Yeast ataxin-2, also known as Pbp1 (Poly(A) binding protein-binding protein 1), is an intrinsically disordered protein that has earlier been implicated in stress granule formation, RNA biology, and neurodegenerative disease. However, the normal endogenous function of Pbp1 and ataxin-2 remains poorly understood. In this dissertation, I identified Pbp1 as a dedicated regulator of TORC1 signaling and autophagy under conditions that require mitochondrial respiration. Unlike the autophagy-deficient atg mutants that harbor severe growth defects, pbp1 null mutants exhibited significantly increased cell growth despite lack of autophagy. I discovered that Pbp1 binds to TORC1 specifically during respiratory growth, but utilizes an additional methionine-rich, low complexity (LC) region to inhibit TORC1. This LC region of Pbp1 forms reversible cross-β fibrils that facilitate phase transition of the protein into either liquid-like or gel-like states in vitro and enables self-association of full-length Pbp1 into pelletable assemblies in vivo. Sequence analysis revealed that Pbp1 LC region contains an unusually high frequency of methionine residues (24 methionines in 150 a.a.) compared to the rest of the yeast proteome.
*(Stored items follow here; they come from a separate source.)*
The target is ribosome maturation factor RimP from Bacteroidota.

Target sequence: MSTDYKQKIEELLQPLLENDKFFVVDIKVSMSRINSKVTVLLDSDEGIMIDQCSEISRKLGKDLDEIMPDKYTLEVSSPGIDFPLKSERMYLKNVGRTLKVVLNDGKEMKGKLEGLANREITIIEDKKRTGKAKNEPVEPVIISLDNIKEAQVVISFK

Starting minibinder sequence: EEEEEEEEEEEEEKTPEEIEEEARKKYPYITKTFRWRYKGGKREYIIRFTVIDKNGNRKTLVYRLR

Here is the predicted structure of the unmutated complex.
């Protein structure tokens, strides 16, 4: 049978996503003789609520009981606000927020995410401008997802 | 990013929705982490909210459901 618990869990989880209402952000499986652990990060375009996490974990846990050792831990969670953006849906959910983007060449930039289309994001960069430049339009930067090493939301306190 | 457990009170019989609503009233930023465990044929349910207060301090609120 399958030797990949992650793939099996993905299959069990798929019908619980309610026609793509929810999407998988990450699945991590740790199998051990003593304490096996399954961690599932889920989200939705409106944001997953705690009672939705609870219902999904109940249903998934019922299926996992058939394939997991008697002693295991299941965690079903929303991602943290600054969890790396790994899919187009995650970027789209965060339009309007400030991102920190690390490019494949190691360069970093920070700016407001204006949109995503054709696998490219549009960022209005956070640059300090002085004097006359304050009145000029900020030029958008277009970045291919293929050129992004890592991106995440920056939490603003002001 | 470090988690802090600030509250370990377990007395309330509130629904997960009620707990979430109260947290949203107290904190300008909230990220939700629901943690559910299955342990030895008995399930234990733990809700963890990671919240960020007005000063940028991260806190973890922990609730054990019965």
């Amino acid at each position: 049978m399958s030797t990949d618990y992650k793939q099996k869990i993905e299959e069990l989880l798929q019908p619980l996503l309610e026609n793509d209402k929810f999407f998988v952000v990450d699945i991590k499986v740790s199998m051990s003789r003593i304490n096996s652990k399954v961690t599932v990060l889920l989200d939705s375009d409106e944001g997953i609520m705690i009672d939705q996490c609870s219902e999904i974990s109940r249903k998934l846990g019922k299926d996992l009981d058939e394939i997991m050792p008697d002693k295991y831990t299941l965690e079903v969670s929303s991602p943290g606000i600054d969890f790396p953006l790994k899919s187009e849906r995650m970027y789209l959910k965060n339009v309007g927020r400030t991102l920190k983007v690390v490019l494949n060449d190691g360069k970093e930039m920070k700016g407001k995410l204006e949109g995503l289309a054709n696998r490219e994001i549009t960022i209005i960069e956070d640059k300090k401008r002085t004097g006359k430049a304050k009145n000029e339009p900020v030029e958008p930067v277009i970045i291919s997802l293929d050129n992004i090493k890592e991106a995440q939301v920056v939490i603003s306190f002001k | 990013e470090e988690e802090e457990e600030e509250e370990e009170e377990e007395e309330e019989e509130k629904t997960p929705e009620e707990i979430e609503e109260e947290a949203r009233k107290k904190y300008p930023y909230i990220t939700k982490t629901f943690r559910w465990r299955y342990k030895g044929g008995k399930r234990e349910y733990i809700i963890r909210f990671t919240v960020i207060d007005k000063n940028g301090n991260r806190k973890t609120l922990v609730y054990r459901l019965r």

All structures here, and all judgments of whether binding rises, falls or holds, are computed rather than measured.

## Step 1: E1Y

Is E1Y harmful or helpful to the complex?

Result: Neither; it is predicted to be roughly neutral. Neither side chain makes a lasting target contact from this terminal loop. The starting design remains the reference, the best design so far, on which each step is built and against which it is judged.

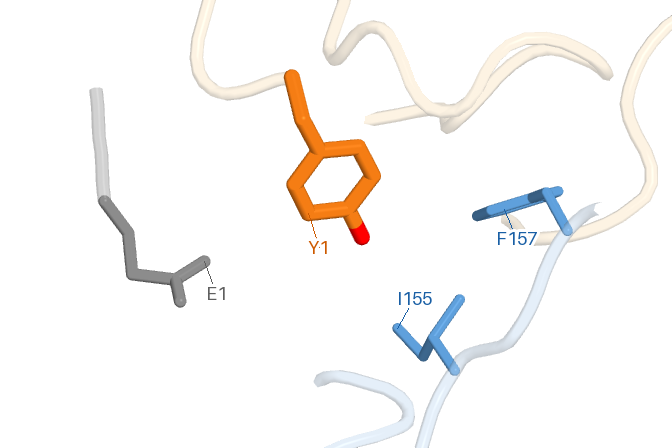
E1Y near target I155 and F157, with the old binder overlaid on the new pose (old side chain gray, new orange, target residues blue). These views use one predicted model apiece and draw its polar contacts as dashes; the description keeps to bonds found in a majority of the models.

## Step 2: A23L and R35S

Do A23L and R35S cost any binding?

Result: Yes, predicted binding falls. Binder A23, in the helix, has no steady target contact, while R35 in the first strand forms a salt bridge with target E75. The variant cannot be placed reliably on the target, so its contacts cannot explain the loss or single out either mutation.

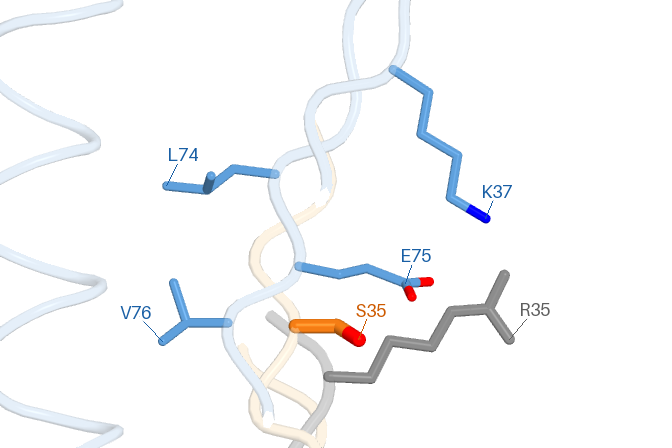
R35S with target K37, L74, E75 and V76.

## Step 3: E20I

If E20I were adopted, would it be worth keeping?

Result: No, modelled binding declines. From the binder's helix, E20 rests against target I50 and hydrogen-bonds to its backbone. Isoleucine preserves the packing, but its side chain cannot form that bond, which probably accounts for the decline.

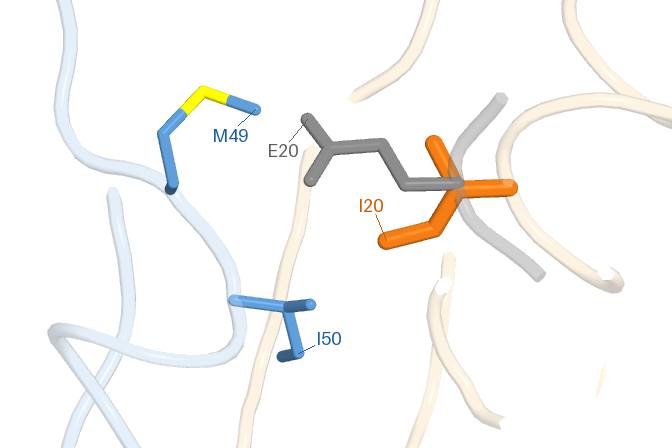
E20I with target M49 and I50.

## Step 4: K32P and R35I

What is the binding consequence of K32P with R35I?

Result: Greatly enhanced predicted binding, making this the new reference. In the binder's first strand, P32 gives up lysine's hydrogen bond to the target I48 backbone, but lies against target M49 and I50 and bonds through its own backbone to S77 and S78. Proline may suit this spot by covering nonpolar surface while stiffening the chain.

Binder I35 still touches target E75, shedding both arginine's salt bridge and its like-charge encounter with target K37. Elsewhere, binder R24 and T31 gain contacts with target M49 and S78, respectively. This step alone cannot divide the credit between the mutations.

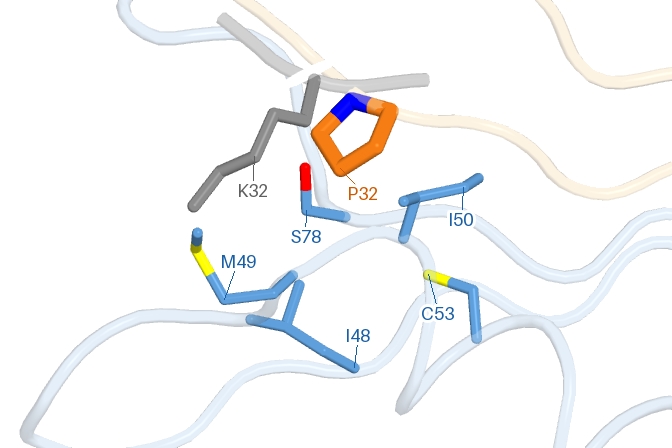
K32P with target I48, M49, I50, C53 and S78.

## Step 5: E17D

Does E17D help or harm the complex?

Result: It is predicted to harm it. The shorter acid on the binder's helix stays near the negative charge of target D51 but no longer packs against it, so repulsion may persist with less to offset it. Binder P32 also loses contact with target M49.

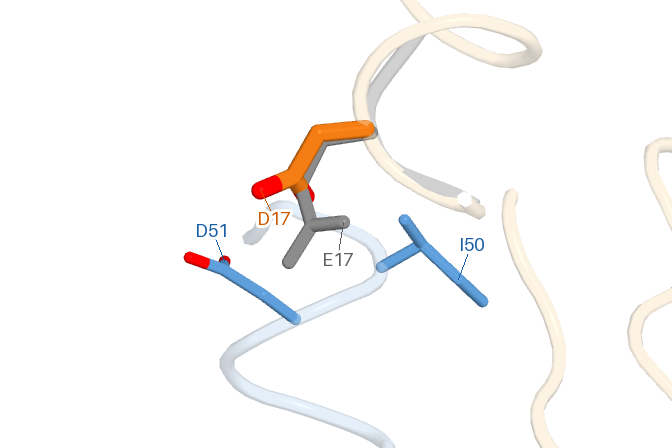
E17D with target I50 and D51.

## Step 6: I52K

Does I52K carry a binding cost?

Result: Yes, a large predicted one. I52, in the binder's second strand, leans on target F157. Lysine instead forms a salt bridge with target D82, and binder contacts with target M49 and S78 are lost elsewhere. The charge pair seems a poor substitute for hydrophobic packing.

I showed that the phase separation of Pbp1 is mediated by these methionine residues, which are sensitive to H2O2-mediated oxidation and mitochondrial toxins in living cells. I also observed that the phase separation of Pbp1 mediated by its C-terminal LC region is responsive to the activity state of mitochondria and required for TORC1 inhibition. Mutants that weaken phase separation in vitro exhibit reduced capacity to inhibit TORC1 and induce autophagy in vivo. Loss of Pbp1 leads to mitochondrial dysfunction and reduced fitness during nutritional stress. Thus, Pbp1 forms a condensate in response to respiratory status to regulate TORC1 signaling. These observations offer a mechanistic explanation describing how reversible formation of condensates formed from the LC region of Pbp1 has evolved as a sensor of cellular redox state.